由于二十九军在喜峰口、罗文峪对日作战大捷,他宋哲元和张自忠、冯治安还在保定受到蒋介石的召见、嘉勉。宋与蒋的关系变得密切了许多。现在老长官冯玉祥乘他不在张家口之机,在他的辖区治下组织民众抗日同盟军,这使他实在不好对付。因为这支军队未得蒋介石的批准,是非法武装,按理应予取缔;可是说取缔,不仅冯玉祥是自己的老长官,无法下手,而且现在察哈尔的军政大权,在实际上已掌握在冯玉祥手里,自己却好像成了一个“流亡”省主席。说不管,可是对蒋介石、南京政府又怎么交待!
宋哲元不反对抗日,但现在这种势态却使他两面作难。他对冯玉祥之举(主要侵犯了他在察省的权力、地位)持有异议,但又不便公开反对,所以在二十九军长城撤军后,他也没到张家口;而是避居北平,静观事态的发展。到时蒋介石如提出质询,他以在北平治病为由,可以搪塞。
第三部分:待从头收拾旧山河支持抗日同盟军(2)
1933年6月,何应钦在得到蒋介石指示后,立即召集庞炳勋、傅作义、冯钦哉等人开会。庞炳勋、傅作义、冯钦哉奉命来到。

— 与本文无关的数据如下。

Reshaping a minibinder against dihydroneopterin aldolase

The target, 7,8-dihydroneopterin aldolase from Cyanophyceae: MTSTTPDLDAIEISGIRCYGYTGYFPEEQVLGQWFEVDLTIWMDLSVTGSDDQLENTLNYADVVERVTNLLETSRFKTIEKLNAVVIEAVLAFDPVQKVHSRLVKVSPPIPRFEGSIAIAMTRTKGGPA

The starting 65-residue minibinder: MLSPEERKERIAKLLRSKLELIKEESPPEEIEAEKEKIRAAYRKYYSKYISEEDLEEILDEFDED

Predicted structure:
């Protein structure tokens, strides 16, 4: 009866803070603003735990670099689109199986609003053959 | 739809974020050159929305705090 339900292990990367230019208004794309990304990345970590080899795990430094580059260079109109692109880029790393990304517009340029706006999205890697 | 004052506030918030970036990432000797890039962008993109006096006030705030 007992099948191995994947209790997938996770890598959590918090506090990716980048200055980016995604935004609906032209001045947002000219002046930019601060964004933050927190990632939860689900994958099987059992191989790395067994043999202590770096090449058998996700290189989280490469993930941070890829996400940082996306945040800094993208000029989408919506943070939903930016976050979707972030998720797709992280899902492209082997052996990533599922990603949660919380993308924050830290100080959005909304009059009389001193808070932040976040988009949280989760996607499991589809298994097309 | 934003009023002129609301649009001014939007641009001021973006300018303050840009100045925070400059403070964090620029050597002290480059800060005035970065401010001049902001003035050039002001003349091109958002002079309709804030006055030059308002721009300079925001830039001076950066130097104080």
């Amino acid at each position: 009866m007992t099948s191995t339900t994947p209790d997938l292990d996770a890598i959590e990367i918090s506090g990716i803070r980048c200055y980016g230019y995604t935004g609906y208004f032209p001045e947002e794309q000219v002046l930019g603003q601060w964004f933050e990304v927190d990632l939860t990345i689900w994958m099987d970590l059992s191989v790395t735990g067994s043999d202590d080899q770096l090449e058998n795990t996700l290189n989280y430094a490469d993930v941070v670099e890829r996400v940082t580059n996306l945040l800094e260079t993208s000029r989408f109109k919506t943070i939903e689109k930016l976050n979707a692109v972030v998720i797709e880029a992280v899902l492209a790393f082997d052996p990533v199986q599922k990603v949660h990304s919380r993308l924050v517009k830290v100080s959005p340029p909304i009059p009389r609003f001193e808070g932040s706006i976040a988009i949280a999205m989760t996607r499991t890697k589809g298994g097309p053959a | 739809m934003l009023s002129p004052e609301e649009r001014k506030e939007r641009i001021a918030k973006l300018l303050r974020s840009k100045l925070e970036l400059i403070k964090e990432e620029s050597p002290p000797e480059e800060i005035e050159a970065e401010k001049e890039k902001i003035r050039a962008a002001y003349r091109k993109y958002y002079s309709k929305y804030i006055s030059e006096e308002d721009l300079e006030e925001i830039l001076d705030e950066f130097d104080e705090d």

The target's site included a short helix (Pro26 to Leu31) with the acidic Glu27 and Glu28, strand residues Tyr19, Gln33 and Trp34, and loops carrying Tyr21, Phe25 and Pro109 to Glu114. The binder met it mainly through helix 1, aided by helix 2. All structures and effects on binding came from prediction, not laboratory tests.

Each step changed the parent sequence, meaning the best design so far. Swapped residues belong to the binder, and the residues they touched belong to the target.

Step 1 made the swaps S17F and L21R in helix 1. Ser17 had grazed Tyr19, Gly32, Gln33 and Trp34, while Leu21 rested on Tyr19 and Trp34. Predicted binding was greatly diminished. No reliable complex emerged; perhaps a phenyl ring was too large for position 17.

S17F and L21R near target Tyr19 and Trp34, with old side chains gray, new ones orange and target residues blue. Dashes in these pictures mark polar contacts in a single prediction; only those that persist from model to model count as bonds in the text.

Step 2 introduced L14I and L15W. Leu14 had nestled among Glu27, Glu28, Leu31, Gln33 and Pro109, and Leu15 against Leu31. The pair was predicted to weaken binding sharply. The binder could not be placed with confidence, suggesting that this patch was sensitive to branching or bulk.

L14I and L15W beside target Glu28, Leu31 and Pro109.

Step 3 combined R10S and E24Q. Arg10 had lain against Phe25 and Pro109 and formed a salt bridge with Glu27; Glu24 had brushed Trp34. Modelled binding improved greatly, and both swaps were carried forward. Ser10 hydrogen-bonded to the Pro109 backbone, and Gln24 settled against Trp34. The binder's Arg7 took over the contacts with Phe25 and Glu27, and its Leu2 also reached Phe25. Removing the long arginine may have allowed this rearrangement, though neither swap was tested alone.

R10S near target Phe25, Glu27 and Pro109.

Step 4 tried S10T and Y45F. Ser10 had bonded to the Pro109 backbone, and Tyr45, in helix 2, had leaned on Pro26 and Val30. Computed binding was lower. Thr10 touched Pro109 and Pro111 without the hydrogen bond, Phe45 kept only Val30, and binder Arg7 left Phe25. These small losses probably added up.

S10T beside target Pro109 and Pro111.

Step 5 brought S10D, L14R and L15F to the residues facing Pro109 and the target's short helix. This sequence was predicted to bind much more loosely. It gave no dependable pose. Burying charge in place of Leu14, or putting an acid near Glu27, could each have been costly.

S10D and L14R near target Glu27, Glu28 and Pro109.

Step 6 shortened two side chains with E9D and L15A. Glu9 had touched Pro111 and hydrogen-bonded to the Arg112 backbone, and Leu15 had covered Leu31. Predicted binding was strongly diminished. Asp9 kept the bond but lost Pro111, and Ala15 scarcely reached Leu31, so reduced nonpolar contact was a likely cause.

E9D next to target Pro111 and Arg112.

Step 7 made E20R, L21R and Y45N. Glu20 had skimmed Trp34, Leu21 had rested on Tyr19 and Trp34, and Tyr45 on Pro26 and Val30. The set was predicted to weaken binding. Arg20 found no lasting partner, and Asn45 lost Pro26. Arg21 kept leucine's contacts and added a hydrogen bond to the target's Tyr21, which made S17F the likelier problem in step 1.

本来何应钦还通知了宋哲元与会,宋哲元已深知此会是为了对付冯玉祥,所以称病为由推辞不来赴会。
会议正式开始,何应钦主持会议。
何应钦道:“今天把诸位请来开这个会,是奉军委会蒋委员长指示召开的。《塘沽协定》后,我方与日军从总的方面来讲,相对稳定,能够和平相处。但是,近日冯焕章先生,受赤匪分子之鼓惑,趁察哈尔省主席宋明轩先生因病在北平治疗,察省无人主持军政大计之机,在察省组织赤匪武装,以其在原西北军中之声望为号召,起而为乱,向日军一再挑起争端,以图破坏目下的平稳局面,引发中日两国大规模的、全面的武力对抗,好坐收渔利。这对中央“攘外必先安内”的国策大相径庭。况这些打着冯焕章先生旗号之非法武装,实则乃是赤匪分子窜来察省作乱。因此军委会下令必须予以剿灭,以保持察哈尔省社会秩序之安宁;以维护中日两军边界之平静与中日邦交之和平。所以中央军委会命令委庞炳勋为‘察哈尔省剿匪总指挥’,命令庞炳勋部、傅作义部、冯钦哉部立即着手准备进剿察省赤匪,待命进剿,不得有误。”
庞炳勋、傅作义、冯钦哉三人起立领命。
何应钦宣布会议结束后,让傅作义、冯钦哉回去立即部署准备,却叫庞炳勋留下。
傅、冯二人告辞何应钦,一同往外走去。
冯钦哉问傅作义:“傅兄回去作何打算呢?”
傅作义道:“冯焕章是共产党么?”
“冯焕章如果是共产党,那中山先生和委员长更是了啊。”
傅作义道:“既然冯焕章不是共产党,何应钦要我们‘剿赤匪’,‘赤匪’在哪?没有目标,岂非师出无名!”
冯钦哉笑道:“对呀。”
傅作义道:“焕章抗日无罪,你我师出无名,岂能冒天下之大不韪而作此自残手足之事!我傅作义不管别人如何,硬搞是不行,悠着点总可以吧。”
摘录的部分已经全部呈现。